_Work instruction_:
Each line starting at the one that contains "R33S near target" and ending at the one that contains "Prediction: This candidate" must be returned exactly, and the rest of the listing is left out.

_Data for the task_:
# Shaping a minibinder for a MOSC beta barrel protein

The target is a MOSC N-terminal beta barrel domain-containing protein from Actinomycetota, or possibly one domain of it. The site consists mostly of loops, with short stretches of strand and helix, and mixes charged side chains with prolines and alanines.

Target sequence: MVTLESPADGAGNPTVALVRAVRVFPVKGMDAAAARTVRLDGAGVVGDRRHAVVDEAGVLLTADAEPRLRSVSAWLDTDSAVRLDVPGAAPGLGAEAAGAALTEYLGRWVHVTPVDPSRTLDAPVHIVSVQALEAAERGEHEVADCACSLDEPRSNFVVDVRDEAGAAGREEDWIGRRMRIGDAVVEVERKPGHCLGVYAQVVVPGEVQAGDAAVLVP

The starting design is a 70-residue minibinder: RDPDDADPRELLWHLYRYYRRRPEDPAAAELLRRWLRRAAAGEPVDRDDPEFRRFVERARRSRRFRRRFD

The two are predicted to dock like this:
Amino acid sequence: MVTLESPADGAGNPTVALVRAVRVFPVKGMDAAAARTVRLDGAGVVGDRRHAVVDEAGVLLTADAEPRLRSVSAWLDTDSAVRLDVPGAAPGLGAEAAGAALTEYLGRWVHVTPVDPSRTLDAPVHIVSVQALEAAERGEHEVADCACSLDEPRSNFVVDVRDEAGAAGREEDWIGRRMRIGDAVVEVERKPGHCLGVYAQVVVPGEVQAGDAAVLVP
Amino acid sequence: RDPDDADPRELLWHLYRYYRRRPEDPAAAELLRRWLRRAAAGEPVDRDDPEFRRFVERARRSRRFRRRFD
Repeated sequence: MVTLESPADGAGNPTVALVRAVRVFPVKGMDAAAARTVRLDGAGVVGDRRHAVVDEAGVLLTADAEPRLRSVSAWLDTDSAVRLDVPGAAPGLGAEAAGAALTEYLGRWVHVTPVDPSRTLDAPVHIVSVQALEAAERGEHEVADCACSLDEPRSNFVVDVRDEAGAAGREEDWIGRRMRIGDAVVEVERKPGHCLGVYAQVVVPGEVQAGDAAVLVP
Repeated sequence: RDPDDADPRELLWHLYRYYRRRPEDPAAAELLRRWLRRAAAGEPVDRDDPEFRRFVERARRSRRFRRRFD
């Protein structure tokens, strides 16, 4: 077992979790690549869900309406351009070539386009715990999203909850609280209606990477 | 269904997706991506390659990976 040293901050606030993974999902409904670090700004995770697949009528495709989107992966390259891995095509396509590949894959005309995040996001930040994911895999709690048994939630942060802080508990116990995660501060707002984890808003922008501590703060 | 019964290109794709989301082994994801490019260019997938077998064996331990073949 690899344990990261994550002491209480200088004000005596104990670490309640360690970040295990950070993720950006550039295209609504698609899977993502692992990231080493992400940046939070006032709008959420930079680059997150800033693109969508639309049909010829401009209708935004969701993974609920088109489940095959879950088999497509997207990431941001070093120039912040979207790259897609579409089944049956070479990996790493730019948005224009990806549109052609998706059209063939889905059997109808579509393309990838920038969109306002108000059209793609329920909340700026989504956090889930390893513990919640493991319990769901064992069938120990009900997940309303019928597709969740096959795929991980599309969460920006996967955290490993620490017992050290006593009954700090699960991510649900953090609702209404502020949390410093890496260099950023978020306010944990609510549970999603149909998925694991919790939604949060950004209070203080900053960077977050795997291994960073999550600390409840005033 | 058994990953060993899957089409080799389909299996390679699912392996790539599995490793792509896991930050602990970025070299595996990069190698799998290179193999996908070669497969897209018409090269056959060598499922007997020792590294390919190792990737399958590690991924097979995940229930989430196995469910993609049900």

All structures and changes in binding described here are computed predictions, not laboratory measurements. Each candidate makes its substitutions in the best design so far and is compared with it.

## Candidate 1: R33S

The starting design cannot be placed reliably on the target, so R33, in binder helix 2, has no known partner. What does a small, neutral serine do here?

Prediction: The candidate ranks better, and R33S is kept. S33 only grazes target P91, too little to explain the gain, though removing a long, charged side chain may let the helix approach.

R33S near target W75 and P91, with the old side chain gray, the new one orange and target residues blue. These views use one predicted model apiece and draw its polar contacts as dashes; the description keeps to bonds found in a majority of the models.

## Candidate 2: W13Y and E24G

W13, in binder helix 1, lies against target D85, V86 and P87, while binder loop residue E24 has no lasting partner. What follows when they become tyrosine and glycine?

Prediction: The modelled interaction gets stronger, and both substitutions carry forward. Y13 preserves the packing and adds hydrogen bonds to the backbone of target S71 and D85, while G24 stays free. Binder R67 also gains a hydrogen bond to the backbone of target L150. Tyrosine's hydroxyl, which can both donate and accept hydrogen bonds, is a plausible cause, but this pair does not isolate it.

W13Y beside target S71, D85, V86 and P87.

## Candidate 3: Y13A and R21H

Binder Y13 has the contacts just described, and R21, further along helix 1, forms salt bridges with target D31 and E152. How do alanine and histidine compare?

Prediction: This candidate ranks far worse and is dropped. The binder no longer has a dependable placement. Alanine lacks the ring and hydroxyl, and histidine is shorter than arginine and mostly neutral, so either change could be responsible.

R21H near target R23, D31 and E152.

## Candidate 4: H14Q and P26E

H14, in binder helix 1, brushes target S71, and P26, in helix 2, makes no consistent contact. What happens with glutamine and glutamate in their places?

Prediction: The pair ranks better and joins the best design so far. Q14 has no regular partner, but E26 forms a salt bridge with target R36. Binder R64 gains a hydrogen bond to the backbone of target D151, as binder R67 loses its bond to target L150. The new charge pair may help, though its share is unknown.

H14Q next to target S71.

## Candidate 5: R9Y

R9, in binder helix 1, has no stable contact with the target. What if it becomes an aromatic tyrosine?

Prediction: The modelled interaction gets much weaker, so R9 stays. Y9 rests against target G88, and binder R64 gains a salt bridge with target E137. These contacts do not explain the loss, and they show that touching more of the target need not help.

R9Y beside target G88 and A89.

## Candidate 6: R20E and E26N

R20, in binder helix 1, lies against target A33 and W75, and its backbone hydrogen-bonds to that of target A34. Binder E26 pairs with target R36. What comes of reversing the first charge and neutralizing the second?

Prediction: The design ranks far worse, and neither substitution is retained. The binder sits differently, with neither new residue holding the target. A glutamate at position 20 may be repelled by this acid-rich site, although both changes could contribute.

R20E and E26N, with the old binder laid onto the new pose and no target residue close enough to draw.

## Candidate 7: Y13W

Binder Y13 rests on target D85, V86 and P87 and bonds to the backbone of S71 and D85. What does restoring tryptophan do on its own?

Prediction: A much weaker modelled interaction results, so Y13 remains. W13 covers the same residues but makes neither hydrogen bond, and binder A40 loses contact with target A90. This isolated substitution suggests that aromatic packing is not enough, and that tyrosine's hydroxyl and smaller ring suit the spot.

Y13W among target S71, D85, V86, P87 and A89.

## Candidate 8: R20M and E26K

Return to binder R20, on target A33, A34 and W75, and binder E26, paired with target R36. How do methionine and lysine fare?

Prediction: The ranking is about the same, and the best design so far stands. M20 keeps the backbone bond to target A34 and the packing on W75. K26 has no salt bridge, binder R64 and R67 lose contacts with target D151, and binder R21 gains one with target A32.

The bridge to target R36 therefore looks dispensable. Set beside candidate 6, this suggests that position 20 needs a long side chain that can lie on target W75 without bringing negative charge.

_Finished exercise_:
R33S near target W75 and P91, with the old side chain gray, the new one orange and target residues blue. These views use one predicted model apiece and draw its polar contacts as dashes; the description keeps to bonds found in a majority of the models.

## Candidate 2: W13Y and E24G

W13, in binder helix 1, lies against target D85, V86 and P87, while binder loop residue E24 has no lasting partner. What follows when they become tyrosine and glycine?

Prediction: The modelled interaction gets stronger, and both substitutions carry forward. Y13 preserves the packing and adds hydrogen bonds to the backbone of target S71 and D85, while G24 stays free. Binder R67 also gains a hydrogen bond to the backbone of target L150. Tyrosine's hydroxyl, which can both donate and accept hydrogen bonds, is a plausible cause, but this pair does not isolate it.

W13Y beside target S71, D85, V86 and P87.

## Candidate 3: Y13A and R21H

Binder Y13 has the contacts just described, and R21, further along helix 1, forms salt bridges with target D31 and E152. How do alanine and histidine compare?

Prediction: This candidate ranks far worse and is dropped. The binder no longer has a dependable placement. Alanine lacks the ring and hydroxyl, and histidine is shorter than arginine and mostly neutral, so either change could be responsible.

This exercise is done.